Moqueries sur les réseaux sociaux, méfiance dans les transports en commun, agressions dans les écoles, les Asiatiques de France ont subi une mise à l’écart drastique lors de l’apparition médiatique du Covid-19 en Chine. Une situation irrationnelle qui s’est parfois accompagnée de l’inquiétude de leurs proches, basés en Asie, qui voyaient le virus respiratoire se répandre.

« La première fois que j’ai commencé à vraiment me renseigner, se rappelle Didier Soulivan, commerçant français d’origine chinoise travaillant dans l’import-export, c’était la semaine du 10 janvier. Je me souviens avoir dit à mes collaborateurs de regarder tout ce qui sortait sur le sujet. À l’époque, le coronavirus prenait déjà de l’ampleur en Chine. Les hôpitaux de Wuhan ont demandé à tous les pays de les aider. C’est comme ça que j’ai commencé à suivre cette histoire. Nous avons fait partie des gens qui se sont mobilisés très tôt dans la chaine d’approvisionnement d’équipements de protection. L’ambassade de Chine à Paris s’est rapprochée de nous dans ce but. Et c’était bien la première fois que je voyais des messages d’appels aux dons venir de Chine ! »

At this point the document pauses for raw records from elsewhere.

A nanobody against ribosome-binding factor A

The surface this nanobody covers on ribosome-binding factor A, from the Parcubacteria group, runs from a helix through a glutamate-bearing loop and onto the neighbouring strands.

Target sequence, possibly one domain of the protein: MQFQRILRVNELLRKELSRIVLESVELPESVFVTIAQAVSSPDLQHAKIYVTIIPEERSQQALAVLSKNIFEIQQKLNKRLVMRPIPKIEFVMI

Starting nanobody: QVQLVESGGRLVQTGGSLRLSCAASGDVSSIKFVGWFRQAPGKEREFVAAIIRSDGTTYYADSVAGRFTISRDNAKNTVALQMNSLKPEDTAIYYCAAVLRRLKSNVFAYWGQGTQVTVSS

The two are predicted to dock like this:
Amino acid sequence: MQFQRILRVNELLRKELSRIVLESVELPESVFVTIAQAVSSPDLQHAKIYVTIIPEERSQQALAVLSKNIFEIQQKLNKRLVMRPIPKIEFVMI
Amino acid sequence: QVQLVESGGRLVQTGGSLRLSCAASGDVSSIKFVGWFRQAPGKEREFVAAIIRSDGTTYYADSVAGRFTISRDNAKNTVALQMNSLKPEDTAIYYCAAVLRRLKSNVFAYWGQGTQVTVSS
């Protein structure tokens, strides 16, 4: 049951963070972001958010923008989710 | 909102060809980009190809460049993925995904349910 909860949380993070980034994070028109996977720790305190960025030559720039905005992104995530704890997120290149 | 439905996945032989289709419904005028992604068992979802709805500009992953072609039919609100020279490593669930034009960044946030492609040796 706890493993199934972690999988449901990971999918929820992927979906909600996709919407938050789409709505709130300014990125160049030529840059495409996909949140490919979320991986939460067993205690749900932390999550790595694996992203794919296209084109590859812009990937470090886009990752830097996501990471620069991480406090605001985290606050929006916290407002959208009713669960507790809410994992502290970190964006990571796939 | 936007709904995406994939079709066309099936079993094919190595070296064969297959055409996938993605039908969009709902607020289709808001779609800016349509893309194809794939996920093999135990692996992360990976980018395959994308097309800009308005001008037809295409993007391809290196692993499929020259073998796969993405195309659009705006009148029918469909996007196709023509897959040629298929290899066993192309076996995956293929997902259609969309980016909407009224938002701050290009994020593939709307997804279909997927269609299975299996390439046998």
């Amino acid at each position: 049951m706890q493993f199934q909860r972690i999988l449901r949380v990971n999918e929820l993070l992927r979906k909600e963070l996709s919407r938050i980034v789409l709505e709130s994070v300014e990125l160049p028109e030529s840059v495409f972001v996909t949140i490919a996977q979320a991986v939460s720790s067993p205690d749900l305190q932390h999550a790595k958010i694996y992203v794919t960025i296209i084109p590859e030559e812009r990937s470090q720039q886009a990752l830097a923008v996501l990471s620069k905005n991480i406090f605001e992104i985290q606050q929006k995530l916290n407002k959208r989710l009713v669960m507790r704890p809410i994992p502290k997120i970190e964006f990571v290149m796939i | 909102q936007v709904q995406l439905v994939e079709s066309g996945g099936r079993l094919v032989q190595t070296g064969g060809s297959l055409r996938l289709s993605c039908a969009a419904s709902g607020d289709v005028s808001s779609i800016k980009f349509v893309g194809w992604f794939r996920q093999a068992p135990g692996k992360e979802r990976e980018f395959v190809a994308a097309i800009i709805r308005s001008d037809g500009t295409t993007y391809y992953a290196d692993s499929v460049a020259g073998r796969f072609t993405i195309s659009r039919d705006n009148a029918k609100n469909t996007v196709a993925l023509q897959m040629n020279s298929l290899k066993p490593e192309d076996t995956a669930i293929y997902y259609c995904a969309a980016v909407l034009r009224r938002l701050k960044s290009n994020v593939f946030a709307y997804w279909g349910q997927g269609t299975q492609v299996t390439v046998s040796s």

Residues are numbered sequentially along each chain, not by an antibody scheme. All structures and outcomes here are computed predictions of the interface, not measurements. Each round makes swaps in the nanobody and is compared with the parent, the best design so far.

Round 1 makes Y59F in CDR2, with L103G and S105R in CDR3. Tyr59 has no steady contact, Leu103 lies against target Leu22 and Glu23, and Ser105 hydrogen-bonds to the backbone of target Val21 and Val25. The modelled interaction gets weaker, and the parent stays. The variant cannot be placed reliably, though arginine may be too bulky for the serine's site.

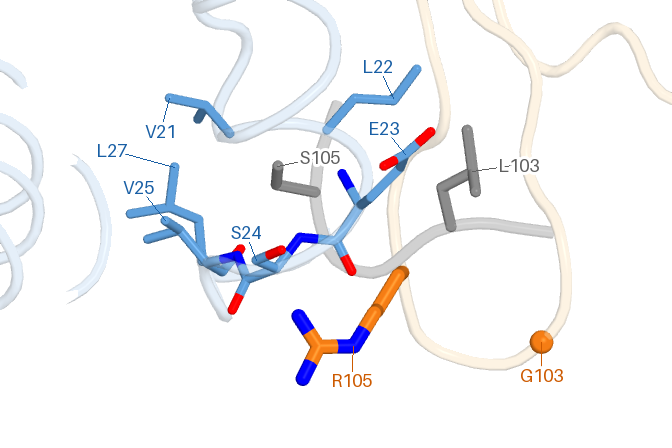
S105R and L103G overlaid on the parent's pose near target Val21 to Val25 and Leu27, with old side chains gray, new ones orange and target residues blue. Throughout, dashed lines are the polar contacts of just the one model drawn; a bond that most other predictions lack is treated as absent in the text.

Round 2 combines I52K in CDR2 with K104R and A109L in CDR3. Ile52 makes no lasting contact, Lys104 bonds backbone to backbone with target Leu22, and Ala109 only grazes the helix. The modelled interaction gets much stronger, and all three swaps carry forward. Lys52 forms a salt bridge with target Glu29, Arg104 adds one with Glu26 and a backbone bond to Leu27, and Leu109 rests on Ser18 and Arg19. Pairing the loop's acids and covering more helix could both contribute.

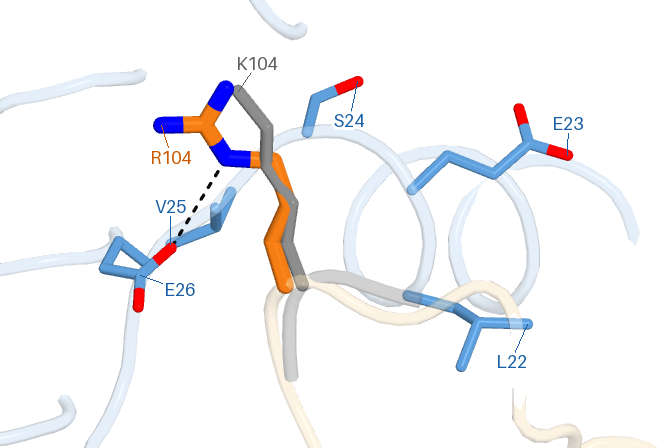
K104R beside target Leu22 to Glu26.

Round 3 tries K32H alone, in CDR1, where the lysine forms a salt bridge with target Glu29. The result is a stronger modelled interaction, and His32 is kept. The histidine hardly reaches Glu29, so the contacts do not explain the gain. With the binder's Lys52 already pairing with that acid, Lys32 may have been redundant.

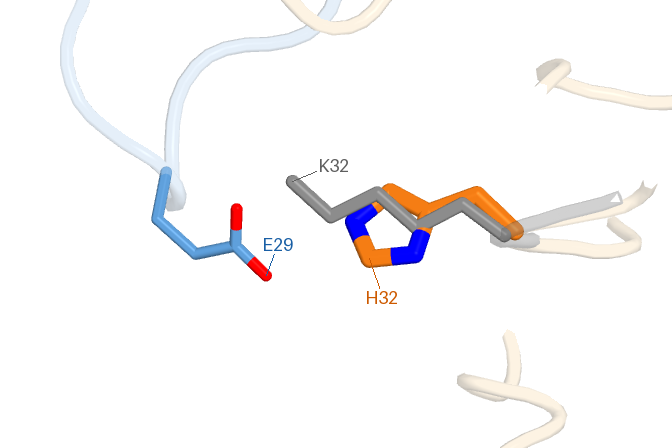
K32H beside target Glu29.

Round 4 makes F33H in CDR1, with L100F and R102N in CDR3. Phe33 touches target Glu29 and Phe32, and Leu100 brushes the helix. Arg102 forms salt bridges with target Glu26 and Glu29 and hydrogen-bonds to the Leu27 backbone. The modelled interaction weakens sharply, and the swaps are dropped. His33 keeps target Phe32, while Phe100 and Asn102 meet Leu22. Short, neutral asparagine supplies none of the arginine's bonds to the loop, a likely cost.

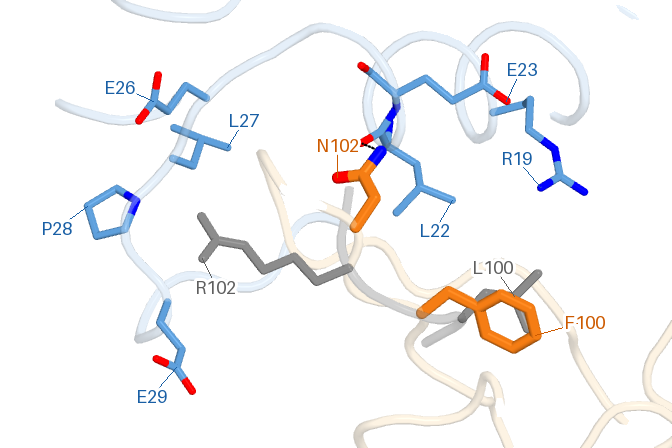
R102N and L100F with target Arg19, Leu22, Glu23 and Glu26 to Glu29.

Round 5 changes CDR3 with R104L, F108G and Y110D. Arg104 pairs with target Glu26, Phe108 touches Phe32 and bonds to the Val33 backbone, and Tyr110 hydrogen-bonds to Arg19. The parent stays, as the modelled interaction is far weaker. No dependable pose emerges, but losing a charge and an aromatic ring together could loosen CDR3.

« J’ai vite compris que la situation n’était pas prise au sérieux depuis l’Europe. »

Didier Soulivan, en contact permanent avec des proches ou des clients en Chine reçoit sur WeChat (application, entre autres, de messagerie instantanée chinoise) des dizaines de messages dans ce sens. De même pour Yan Shuai, un musicien chinois vivant en France, qui a vu sur l’application les premiers messages de Li Wenliang — un ophtalmologue de l’hôpital central de Wuhan qui a lancé l’alerte dès le 30 décembre, mort du Covid-19 à 33 ans, le 7 février. « Je me suis inquiété très tôt, car je ne pouvais pas envisager que ce virus allait s’arrêter aux frontières de la Chine, raconte-t-il aujourd’hui. J’ai vite compris que la situation n’était pas prise au sérieux depuis l’Europe. »

 

Anticiper la crise

Dès la fin du mois de janvier, Yan Shuai cherche à se procurer des masques dans les pharmacies de Poitiers où il habite. « Il était déjà impossible d’en trouver. »

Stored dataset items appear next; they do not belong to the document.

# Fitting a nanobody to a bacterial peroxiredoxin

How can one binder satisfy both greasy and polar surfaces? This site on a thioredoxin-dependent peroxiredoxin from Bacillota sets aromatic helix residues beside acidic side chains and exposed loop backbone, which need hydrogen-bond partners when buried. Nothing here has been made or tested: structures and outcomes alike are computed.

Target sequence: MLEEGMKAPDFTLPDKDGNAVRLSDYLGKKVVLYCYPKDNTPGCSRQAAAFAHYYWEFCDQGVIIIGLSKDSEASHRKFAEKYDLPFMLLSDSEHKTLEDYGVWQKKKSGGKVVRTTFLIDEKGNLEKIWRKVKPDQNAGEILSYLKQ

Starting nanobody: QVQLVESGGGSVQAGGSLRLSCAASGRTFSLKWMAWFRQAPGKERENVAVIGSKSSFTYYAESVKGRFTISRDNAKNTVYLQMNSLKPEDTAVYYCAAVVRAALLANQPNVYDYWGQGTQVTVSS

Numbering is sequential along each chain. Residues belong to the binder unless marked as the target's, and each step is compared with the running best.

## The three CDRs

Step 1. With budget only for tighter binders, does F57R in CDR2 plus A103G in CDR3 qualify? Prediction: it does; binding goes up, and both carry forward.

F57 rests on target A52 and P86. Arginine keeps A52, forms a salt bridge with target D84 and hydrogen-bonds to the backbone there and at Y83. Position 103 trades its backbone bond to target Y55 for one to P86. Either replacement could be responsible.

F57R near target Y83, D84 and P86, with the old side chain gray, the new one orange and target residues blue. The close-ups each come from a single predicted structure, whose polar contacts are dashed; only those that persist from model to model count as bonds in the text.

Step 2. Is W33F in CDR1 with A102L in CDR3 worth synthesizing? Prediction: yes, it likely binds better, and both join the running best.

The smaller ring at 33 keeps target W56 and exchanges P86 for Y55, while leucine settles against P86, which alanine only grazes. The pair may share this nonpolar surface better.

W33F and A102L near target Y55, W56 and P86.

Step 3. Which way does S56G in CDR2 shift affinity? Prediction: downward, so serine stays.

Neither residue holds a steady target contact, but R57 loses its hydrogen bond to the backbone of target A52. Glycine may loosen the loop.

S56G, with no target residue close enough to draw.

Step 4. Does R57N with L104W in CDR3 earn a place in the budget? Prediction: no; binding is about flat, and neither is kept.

Stéphanie Théa a quant à elle d’abord été alertée par ses parents, vivant en France également. « J’ai eu des recommandations très fréquentes et alarmistes dès janvier, de la part de ma sœur qui vit à Shanghai et de mes parents qui regardent la télé chinoise. Ils ont vu le phénomène et ont flippé bien avant que ça n’arrive en France ».

Elle ne voit pas la menace et avoue même que cette peur l’agaçait un peu. « Constatant mon immobilisme, mi-février, mes parents sont venus chez moi, avec mon frère. Chacun portrait plusieurs sacs remplis de provisions, le plus important pour eux était de ne jamais manquer de nourriture. » Légumes, viande à congeler, pâtes, riz, conserves mais aussi masques, bouteilles d’eau et baume du tigre font partie du colis. « Ils m’ont dit de ne pas prendre le métro, de ne pas sortir, de ne pas avoir de contacts rapprochés avec les gens, de porter un masque… jusqu’à l’annonce du stade 3. »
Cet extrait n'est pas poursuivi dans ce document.